Avec des tensions déjà hautes, Guillermo Valdes Castellanos, un ancien chef de la National Intelligence Agency, l’équivalent du Mexique de la CIA, a déclaré que le plaidoyer de Zambada signifie que certaines des élites politiques du Mexique doivent maintenant transpirer des balles.
“[The Americans] vont se concentrer sur la réception d’informations sur tous les politiciens qui ont protégé [El Mayo]qui l’a aidé de l’armée, de la police, etc. “, a-t-il dit.” Le fait qu’il puisse avoir des informations plus solides pour accuser les politiciens et les autorités mexicains est ce qui rend les gens très nerveux ici. “
Zambada, pour sa part, a reconnu les dégâts qu’il a créés en créant et en menant le cartel de Sinaloa dans ses remarques lundi. En plus de la condamnation à perpétuité que son plaidoyer de culpabilité apportera, il a été condamné par le juge à renoncer à 15 milliards de dollars en espèces illicites.

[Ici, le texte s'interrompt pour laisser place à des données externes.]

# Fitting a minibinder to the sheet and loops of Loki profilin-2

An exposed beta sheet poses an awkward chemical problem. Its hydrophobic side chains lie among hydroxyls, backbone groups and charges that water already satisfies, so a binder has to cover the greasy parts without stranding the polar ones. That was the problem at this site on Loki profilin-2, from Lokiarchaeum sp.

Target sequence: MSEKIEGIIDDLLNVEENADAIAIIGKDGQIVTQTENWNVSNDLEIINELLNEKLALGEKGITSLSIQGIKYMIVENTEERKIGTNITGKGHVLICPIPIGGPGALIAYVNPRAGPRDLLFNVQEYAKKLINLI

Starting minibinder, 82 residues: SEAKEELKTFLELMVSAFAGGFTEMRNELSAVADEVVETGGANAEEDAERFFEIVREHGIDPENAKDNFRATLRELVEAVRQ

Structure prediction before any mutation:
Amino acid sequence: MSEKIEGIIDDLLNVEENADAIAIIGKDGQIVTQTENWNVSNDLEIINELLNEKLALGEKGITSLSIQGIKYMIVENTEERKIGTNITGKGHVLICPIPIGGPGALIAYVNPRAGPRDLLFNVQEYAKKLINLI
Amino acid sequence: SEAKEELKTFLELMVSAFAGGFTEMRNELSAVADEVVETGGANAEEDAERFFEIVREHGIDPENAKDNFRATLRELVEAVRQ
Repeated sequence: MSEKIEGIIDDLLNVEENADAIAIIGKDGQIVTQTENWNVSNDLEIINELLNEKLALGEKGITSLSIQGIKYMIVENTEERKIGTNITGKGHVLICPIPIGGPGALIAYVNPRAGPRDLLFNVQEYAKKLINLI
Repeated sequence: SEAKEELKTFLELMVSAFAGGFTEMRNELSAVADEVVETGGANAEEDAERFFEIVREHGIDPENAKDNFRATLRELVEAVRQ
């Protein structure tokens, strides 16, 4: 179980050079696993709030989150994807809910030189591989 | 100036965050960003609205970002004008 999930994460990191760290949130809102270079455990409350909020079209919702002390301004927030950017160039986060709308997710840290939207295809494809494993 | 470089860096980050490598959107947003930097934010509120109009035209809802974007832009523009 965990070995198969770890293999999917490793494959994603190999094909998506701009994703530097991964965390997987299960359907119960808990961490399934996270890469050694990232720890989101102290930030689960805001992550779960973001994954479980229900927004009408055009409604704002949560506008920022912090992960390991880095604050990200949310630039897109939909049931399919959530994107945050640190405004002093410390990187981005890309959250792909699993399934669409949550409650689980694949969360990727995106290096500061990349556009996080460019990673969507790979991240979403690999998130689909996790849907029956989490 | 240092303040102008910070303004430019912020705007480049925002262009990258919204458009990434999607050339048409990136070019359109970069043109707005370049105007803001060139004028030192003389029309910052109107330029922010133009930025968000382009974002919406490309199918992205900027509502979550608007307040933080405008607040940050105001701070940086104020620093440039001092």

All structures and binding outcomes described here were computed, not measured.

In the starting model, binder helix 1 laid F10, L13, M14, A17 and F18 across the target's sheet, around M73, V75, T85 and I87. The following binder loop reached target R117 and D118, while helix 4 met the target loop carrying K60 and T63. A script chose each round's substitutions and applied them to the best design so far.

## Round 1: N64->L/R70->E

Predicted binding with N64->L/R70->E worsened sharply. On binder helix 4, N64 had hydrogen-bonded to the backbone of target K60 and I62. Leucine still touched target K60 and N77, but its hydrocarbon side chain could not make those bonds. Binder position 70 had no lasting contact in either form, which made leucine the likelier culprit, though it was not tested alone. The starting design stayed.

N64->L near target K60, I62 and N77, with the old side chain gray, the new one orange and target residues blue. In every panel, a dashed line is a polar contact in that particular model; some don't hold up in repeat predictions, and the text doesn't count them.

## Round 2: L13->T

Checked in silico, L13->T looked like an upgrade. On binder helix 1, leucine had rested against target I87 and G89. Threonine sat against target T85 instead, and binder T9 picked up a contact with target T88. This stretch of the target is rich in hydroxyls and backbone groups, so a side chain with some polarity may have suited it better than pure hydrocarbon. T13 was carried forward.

Zambada a dit qu’il était désolé pour «le péage humain» de la violence qu’il a causée.
“Je prends la responsabilité de tout cela”, a-t-il déclaré. «Je m’excuse auprès de toutes les personnes touchées par mes actions.»
Depuis l’arrestation de Zambada l’année dernière, les combats entre une faction de cartel dirigée par l’un de ses fils, connu sous le nom de Mayito Flaco, et Los Chapitos ont transformé Sinaloa en l’un des États les plus violents du Mexique. Après la fin de l’audience à Brooklyn, son avocat a prononcé un plaidoyer pour la paix.
“Mon client est également conscient de l’impact de cette affaire sur son état d’origine de Sinaloa”, a déclaré Perez. «Il appelle les habitants de Sinaloa à rester calme, à exercer une retenue et à éviter la violence. Rien n’est gagné par l’effusion de sang; cela ne fait qu’approfondir les blessures et prolonge la souffrance. Il exhorte sa communauté à se tourner plutôt vers la paix et la stabilité pour l’avenir de l’État.»